Писцу и кружевнице жилось горько и трудно. Маргарите удавалось кое-как перебиваться лишь благодаря случаю, потому что она уже утратила красоту, а плести кружева было ей не по вкусу. Они, как могли, поддерживали друг друга, за что горожане открыто порицали их, хотя христианам подобало бы скорее воздать им за это хвалу.

Флоран Гильом был человек ученый. До мельчайших подробностей зная историю чудес Черной богоматери Пюисской и весь обряд великого отпущения грехов, он вознамерился стать проводником богомольцев, надеясь, что среди них найдется хоть одна сердобольная душа и он своими рассказами сумеет заработать себе на ужин. Но первые же паломники, которым он предложил свои услуги, грубо отказались от них, потому что его рваная одежда говорила не в пользу разумности и учености ее обладателя, и Флоран Гильом, усталый и опечаленный, вернулся на прежнее, пригретое солнцем место у стены епископского подворья, где стояла его подруга Маргарита.

– Им кажется, – горько сказал он, – что я недостаточно учен и потому не сумею перечислить им все святыни и рассказать о чудесах нашей богоматери. Уж не думают ли они, что мой разум ушел через дыры в одежде?

– Да нет, – возразила Маргарита, – разум-то остался, а вот тепло все как есть ушло. Я совсем закоченела. Верно говорят, что обо всех нас, и мужчинах и женщинах, судят по платью. Нарядись я как госпожа графиня Клермонская, я б и сейчас еще любезникам приглянулась.

Тем временем перед ними по всей улице двигались паломники, отчаянно проталкиваясь к святилищу, где они собирались получить отпущение всех своих грехов.

– Они там сейчас передавят друг друга, – заметила кружевница Маргарита. – Вот так же двадцать два года тому назад на паперти у Благовещения задохлось до смерти двести человек, упокой, господи, их души! Хорошее это было время: я тогда совсем молодая была.

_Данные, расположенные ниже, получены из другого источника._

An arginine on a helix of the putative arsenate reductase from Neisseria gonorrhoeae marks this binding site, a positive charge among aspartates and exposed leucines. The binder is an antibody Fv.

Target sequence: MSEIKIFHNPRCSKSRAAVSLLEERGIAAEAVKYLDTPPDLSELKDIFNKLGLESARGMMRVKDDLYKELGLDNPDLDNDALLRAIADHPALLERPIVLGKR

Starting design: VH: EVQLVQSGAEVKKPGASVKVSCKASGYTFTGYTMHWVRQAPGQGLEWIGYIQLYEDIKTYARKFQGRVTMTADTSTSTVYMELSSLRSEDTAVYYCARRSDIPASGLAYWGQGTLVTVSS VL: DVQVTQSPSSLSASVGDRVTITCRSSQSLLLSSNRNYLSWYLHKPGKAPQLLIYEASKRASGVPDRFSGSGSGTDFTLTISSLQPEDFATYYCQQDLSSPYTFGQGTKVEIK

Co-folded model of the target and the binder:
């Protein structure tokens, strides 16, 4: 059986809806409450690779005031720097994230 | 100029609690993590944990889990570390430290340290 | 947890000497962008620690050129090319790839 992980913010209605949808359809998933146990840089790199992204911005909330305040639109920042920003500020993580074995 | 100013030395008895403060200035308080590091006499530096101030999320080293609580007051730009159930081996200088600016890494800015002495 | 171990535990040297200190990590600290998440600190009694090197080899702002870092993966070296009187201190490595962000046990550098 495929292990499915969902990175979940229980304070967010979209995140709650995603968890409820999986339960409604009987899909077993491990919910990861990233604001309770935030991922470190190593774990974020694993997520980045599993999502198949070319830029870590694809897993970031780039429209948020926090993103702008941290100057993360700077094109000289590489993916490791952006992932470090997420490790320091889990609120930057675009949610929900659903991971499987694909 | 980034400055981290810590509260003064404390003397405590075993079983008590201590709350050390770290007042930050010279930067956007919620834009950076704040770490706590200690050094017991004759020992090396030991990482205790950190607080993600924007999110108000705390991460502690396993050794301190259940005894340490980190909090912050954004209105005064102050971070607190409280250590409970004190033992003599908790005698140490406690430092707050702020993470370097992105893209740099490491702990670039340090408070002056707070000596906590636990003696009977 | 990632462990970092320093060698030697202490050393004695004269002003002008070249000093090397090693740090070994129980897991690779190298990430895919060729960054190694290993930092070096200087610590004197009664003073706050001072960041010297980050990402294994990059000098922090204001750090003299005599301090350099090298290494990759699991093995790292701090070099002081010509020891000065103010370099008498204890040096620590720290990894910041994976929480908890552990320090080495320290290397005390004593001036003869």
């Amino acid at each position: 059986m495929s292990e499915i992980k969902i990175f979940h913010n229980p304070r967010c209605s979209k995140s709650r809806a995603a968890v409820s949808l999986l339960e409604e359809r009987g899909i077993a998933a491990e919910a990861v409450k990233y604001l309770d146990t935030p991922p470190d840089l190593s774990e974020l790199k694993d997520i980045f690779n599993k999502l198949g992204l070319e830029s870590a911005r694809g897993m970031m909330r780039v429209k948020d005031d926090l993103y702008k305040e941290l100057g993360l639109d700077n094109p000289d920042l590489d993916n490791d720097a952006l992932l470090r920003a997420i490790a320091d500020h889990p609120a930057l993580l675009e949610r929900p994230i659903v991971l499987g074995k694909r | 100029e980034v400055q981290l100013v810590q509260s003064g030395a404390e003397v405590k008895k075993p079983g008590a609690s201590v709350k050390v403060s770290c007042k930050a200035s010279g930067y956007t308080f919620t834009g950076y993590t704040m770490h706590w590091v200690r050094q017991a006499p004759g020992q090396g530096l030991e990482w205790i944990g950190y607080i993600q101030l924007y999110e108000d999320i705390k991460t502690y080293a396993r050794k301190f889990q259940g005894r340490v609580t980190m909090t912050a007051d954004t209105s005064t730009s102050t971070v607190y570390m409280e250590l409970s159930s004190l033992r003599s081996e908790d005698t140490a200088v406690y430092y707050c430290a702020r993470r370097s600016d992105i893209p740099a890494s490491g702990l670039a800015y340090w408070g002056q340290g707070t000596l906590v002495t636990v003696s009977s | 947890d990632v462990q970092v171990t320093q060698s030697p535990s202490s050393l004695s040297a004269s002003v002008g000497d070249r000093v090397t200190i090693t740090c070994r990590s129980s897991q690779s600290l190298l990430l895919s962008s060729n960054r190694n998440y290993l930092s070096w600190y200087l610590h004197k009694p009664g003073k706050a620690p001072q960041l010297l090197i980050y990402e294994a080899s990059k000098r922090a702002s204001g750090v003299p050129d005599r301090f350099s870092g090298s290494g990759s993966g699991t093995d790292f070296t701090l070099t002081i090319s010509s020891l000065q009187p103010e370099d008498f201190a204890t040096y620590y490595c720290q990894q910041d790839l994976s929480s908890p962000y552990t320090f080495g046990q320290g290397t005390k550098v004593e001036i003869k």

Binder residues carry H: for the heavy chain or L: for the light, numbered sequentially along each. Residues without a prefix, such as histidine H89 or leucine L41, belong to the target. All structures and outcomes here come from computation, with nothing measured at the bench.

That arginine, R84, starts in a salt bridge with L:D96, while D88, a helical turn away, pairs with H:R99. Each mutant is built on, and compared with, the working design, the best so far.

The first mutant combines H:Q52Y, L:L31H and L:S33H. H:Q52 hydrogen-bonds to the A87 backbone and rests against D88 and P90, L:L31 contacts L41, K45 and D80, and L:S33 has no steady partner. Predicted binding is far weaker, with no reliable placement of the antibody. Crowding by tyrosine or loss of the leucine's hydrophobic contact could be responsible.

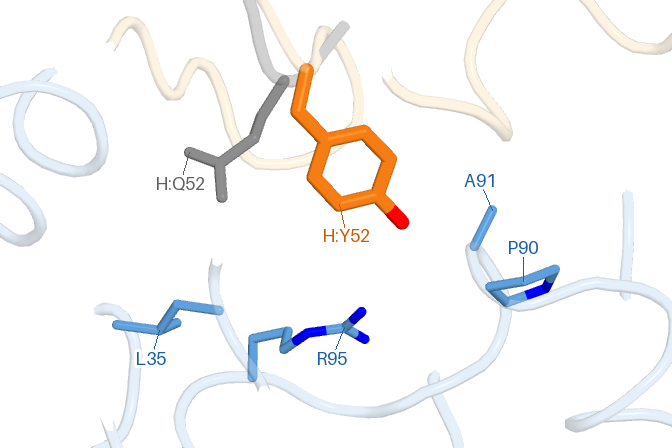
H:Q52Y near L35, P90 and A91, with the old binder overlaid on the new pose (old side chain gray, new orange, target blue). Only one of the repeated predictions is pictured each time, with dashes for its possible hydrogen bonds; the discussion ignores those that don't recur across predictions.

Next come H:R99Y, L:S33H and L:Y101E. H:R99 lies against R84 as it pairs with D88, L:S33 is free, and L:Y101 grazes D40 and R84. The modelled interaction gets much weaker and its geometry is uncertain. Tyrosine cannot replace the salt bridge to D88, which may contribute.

– Что верно, то верно! В тот год, о котором ты говоришь, двести паломников выжали друг из друга дух и ушли из этого мира в иной. А на другой день о них уже позабыли.

Разговаривая таким образом, Флоран Гильом высмотрел в толпе толстого богомольца, который не столь ревностно, как остальные, пробивался вперед за отпущением грехов и в смущении медлил, боязливо озираясь но сторонам. Флоран Гильом протиснулся к нему и почтительно поклонился.

– Мессир, – начал он, – сразу видно, что вы человек разумный и бывалый, ибо вы не спешите за отпущением, как вон те бараны на бойню. Ведь этой скотине до того не терпится, что задние тычутся мордой в хвост передним. А вот вы поступаете осмотрительно. Позвольте мне быть вашим проводником, и вы об этом де пожалеете.

Однако паломник, оказавшийся дворянином из Лиможа, ответил на тамошнем наречии, что он обойдется без такого дрянного оборванца и сам доберется до церкви, где ему отпустят все его прегрешения. С этими словами он двинулся было дальше, но Флоран Гильом бросился ему в ноги и, вцепившись себе в волосы, завопил:

– Стойте, стойте, мессир! Господом нашим и всеми святыми заклинаю вас: не идите дальше! Иначе вы погибли – а вы не из тех, на чью смерть смотришь без слез и без жалости. Еще два шага – и вы пропали! Ведь наверху страшная давка. Уже целых шестьсот паломников отдали богу душу, и это еще только начало. Разве не знаете вы, мессир, что двадцать два года назад, в лето тысяча четыреста седьмое, в такой же день и час, на этой самой паперти было до смерти задавлено девять тысяч шестьсот тридцать восемь человек, не считая женщин и малых детей? Мессир, если вас постигнет такая же участь, я буду безутешен: вы ведь такой человек, что, как вас увидишь, так и полюбишь, да еще сразу захочешь услужить вам во что бы то ни стало.